Implementation of the X Window System

XFree86 is an implementation of the X Window System. It was originally written for Unix-like operating systems on IBM PC compatibles and was available for many other operating systems and platforms. It is free and open source software under the XFree86 License version 1.1. It was developed by the XFree86 Project, Inc. The lead developer was David Dawes. The last released version was 4.8.0, released December 2008. The last XFree86 CVS commit was made on May 18, 2009; the project was confirmed dormant in December 2011.

For most of the 1990s and early 2000s, the project was the source of most innovation in X and was the de facto steward of X development.
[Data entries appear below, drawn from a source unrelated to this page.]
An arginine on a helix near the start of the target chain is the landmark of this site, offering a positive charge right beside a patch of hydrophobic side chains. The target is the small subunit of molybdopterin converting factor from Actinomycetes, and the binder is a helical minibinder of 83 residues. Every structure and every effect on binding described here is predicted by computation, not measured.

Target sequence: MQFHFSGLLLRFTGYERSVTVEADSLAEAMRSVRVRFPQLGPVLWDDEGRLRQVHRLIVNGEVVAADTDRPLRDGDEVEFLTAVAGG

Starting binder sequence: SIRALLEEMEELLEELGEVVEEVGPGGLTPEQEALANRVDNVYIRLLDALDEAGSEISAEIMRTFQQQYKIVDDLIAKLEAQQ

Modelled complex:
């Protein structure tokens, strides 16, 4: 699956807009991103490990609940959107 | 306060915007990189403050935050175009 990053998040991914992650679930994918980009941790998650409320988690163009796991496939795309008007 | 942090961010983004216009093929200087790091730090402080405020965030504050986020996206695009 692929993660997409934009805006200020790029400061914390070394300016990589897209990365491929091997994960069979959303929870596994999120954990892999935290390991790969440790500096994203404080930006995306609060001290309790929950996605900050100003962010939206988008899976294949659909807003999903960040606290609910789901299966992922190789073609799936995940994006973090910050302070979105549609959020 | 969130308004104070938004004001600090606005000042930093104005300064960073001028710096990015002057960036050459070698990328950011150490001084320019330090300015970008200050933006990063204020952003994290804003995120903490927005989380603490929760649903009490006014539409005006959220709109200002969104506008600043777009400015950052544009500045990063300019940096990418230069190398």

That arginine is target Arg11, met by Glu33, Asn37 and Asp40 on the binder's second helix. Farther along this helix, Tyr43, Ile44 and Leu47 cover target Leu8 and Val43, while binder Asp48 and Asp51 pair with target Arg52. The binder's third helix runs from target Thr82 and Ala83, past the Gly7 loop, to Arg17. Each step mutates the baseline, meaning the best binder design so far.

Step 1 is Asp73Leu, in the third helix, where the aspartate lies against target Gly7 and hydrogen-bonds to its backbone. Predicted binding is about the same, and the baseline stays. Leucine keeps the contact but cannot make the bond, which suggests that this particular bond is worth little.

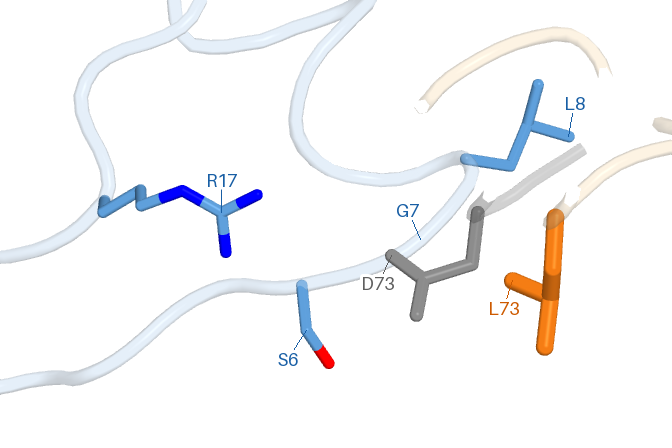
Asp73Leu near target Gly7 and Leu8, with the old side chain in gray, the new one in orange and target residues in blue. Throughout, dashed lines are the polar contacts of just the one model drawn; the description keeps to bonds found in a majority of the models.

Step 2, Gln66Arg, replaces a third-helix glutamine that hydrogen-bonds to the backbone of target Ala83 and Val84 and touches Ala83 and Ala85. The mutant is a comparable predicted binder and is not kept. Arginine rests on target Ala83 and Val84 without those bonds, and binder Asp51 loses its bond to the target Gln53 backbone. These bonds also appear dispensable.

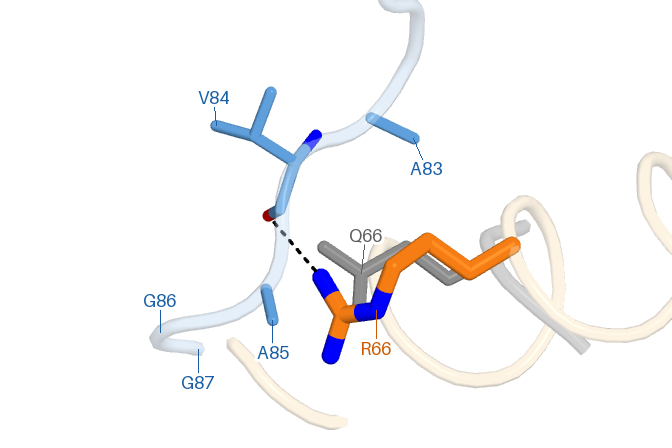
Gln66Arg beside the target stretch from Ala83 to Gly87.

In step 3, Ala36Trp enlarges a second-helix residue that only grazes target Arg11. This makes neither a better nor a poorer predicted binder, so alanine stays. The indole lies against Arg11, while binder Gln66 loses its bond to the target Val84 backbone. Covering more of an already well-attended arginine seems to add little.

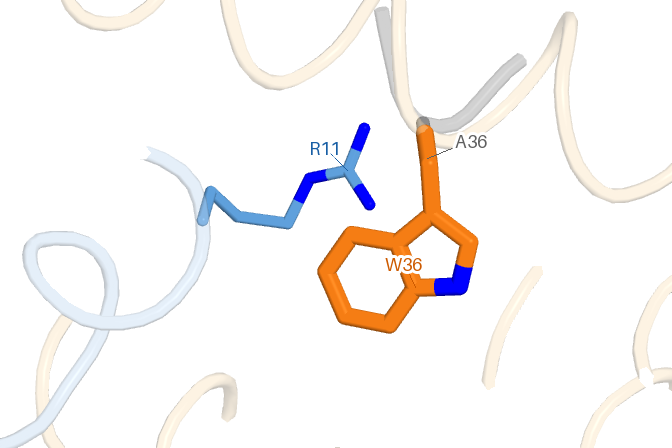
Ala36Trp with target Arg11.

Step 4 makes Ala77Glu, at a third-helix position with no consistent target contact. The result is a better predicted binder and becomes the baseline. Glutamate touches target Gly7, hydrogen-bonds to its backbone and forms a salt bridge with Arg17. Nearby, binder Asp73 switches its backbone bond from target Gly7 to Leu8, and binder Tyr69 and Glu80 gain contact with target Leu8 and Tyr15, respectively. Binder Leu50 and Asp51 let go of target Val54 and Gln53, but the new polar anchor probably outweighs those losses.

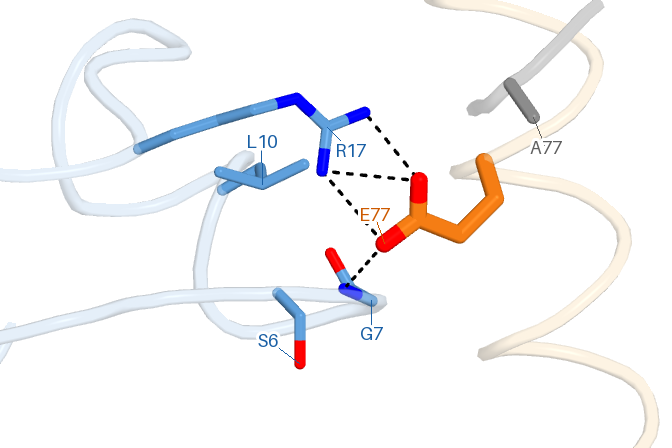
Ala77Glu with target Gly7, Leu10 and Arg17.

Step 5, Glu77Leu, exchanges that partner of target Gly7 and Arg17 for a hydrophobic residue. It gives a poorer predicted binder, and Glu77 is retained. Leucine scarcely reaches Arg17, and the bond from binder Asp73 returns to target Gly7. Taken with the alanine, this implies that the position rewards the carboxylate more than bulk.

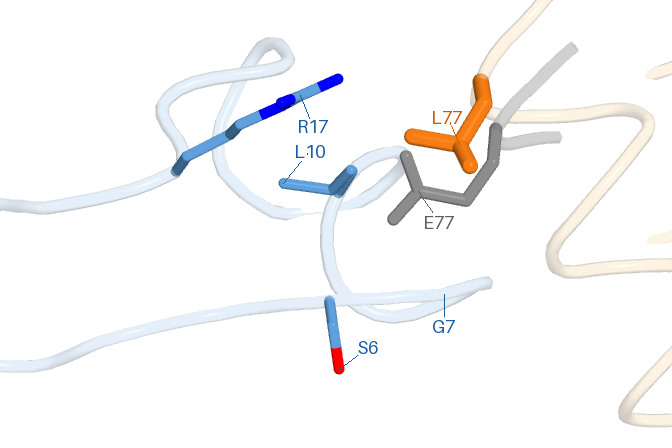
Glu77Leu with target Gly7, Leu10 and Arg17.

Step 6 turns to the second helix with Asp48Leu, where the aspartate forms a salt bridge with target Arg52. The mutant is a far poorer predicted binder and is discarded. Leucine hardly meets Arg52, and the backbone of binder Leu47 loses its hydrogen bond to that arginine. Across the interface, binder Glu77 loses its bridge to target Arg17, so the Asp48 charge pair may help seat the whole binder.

Until early 2004, it was almost universal on Linux and the BSDs.

In February 2004, with version 4.4.0, The XFree86 Project began distributing new code with a copyright license that the Free Software Foundation considered GPL incompatible. Most open source operating systems using XFree86 found this unacceptable and moved to a fork from before the license change. The first fork was the abortive Xouvert, but X.Org Server soon became dominant. Most XFree86 developers also moved to X.Org.

== Usage ==

While XFree86 was widely used by most Unix-like computer operating systems before its license change with version 4.4.0, it has since then been superseded by X.org and is used rarely nowadays. The last remaining operating system distribution to use it was NetBSD, which shipped some platforms with 4.5.0 by default until removing it as obsolete in 2015. NetBSD § 5.0 and later releases use X.org by default on various ports (including i386 and amd64), and X.org is available through NetBSD pkgsrc for architectures for which XFree86 remains the default because of better support.

As of 19 April 2019, the netbsd-7 branch and NetBSD § 7.2 release were the last to potentially contain XFree86, and XFree86 was completely removed before netbsd-8 branch and NetBSD § 8.0 release in 2018.

== Architecture ==

The XFree86 server communicates with the host operating system's kernel to drive input and output devices, with the exception of graphics cards. These are generally managed directly by XFree86, so it includes its own drivers for all graphic cards a user might have. Some cards are supported by vendors themselves via binary-only drivers.

Since version 4.0, XFree86 has supported certain accelerated 3D graphics cards via the GLX and DRI extensions. Version 4.0 also moved to a new driver model, from one X server binary per driver to a unique X server capable of loading several drivers at a time.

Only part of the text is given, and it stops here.